- _Task item_:
In the entries that follow, how many lines contain "domain"? Answer with the number only.

(Dataset entries)
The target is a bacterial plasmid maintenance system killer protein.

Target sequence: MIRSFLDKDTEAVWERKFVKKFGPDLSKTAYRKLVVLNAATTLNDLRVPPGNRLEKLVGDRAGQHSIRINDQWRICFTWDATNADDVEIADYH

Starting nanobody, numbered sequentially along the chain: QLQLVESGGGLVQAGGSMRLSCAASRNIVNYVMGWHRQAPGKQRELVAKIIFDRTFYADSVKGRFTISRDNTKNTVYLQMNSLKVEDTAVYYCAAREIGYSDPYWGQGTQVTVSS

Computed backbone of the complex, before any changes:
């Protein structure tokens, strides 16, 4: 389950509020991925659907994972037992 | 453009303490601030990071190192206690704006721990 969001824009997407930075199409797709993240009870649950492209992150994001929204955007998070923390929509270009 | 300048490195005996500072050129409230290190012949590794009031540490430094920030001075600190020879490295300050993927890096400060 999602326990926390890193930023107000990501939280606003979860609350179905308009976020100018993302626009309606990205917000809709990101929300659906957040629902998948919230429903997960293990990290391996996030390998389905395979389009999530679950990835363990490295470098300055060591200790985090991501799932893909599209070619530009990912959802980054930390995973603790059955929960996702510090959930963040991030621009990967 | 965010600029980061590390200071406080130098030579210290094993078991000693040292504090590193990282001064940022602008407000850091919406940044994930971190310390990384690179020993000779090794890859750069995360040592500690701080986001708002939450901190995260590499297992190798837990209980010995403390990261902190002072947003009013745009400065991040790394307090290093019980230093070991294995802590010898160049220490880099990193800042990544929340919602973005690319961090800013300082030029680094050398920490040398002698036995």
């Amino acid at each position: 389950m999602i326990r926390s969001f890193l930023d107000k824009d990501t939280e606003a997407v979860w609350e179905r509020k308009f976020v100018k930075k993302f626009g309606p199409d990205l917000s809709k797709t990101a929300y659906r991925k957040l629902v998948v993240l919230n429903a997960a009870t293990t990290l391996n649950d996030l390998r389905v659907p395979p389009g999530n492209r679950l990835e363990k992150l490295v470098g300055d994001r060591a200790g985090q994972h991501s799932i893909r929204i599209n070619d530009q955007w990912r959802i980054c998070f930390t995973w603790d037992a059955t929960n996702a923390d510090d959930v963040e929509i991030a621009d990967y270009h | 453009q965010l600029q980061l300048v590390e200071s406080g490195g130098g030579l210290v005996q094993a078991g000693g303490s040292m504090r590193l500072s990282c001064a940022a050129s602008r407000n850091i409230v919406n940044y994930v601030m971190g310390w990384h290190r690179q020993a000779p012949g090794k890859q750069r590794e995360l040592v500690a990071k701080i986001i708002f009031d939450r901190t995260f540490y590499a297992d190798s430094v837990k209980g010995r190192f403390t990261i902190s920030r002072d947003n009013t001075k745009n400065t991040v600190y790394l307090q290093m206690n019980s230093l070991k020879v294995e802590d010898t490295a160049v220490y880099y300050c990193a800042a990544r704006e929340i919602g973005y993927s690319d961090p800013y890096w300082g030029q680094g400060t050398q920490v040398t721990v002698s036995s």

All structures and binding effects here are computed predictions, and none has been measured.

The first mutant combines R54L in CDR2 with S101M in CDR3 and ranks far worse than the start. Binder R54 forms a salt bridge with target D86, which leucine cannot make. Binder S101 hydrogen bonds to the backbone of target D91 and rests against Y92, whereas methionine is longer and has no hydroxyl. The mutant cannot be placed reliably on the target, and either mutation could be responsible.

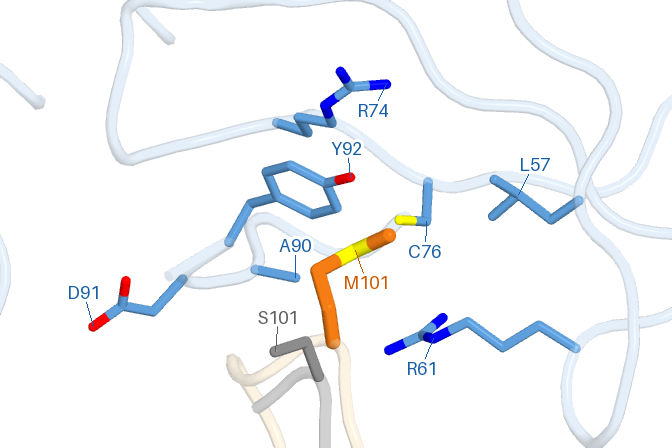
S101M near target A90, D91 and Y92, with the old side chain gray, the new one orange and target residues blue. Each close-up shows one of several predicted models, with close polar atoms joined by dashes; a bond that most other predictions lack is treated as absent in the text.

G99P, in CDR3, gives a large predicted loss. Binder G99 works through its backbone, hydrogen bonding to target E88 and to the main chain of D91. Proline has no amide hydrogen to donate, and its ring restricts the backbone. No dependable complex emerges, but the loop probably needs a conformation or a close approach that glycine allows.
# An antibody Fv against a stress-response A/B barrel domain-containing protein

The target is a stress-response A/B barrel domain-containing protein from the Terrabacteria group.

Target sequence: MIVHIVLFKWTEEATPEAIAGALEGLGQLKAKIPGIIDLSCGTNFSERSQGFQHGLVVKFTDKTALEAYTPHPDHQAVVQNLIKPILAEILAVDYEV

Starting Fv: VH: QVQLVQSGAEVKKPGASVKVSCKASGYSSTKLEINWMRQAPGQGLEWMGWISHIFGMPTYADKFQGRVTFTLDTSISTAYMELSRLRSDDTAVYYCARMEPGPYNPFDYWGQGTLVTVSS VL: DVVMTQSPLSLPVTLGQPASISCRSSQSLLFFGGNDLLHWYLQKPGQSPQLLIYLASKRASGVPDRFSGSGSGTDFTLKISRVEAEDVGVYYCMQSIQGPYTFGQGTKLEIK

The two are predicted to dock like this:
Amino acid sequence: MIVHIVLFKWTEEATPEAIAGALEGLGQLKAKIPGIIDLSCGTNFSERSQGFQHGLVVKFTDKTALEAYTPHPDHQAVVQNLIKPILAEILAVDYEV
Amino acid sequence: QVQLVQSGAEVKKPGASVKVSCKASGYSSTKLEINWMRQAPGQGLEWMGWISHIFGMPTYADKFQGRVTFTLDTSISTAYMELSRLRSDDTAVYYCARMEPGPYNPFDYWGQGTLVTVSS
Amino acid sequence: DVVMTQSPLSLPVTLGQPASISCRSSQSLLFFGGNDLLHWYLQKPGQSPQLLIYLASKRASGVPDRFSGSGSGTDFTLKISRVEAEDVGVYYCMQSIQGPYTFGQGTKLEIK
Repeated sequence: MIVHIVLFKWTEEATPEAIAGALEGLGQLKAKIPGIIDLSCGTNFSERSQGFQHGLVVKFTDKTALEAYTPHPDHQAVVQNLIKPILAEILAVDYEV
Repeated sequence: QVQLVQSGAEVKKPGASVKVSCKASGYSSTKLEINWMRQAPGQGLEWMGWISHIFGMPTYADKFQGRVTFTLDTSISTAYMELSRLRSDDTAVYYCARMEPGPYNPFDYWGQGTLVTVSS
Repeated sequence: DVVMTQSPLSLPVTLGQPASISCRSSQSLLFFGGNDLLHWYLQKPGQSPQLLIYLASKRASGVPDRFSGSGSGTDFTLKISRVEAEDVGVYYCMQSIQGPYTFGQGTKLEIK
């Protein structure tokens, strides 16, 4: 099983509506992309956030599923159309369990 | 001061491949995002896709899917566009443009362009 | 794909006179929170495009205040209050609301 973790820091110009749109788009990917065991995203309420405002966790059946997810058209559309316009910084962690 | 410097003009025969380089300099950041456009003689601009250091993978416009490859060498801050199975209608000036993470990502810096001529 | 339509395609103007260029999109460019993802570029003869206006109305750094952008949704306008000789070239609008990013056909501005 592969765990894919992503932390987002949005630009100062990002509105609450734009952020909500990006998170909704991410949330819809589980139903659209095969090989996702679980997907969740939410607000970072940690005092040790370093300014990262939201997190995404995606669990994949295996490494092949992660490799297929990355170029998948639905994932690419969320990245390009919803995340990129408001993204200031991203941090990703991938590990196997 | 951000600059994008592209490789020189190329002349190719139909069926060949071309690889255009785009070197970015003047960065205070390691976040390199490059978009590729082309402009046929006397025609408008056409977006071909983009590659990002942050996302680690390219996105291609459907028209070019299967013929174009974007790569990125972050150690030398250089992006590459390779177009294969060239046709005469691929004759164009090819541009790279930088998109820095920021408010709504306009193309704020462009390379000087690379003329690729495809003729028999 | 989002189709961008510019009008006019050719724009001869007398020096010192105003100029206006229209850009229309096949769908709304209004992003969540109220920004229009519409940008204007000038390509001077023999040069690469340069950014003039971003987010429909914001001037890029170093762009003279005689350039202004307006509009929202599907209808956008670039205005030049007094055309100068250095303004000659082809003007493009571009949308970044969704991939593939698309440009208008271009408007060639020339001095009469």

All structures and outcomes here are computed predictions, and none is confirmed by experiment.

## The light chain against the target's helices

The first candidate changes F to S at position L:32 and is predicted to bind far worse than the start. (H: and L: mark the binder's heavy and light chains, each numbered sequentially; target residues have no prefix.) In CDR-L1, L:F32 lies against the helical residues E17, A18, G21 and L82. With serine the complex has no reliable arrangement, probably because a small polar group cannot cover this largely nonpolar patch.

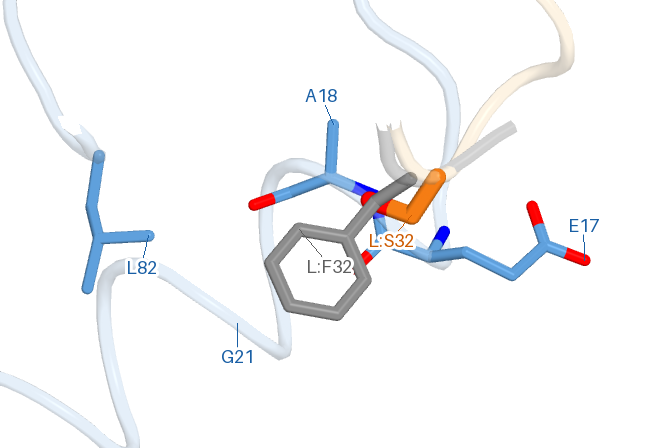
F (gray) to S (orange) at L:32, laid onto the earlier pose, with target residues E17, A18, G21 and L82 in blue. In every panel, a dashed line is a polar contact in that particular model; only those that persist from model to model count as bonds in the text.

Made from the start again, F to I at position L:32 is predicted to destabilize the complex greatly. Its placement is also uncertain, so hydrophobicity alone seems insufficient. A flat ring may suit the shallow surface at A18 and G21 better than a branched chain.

- _Worked solution_:
2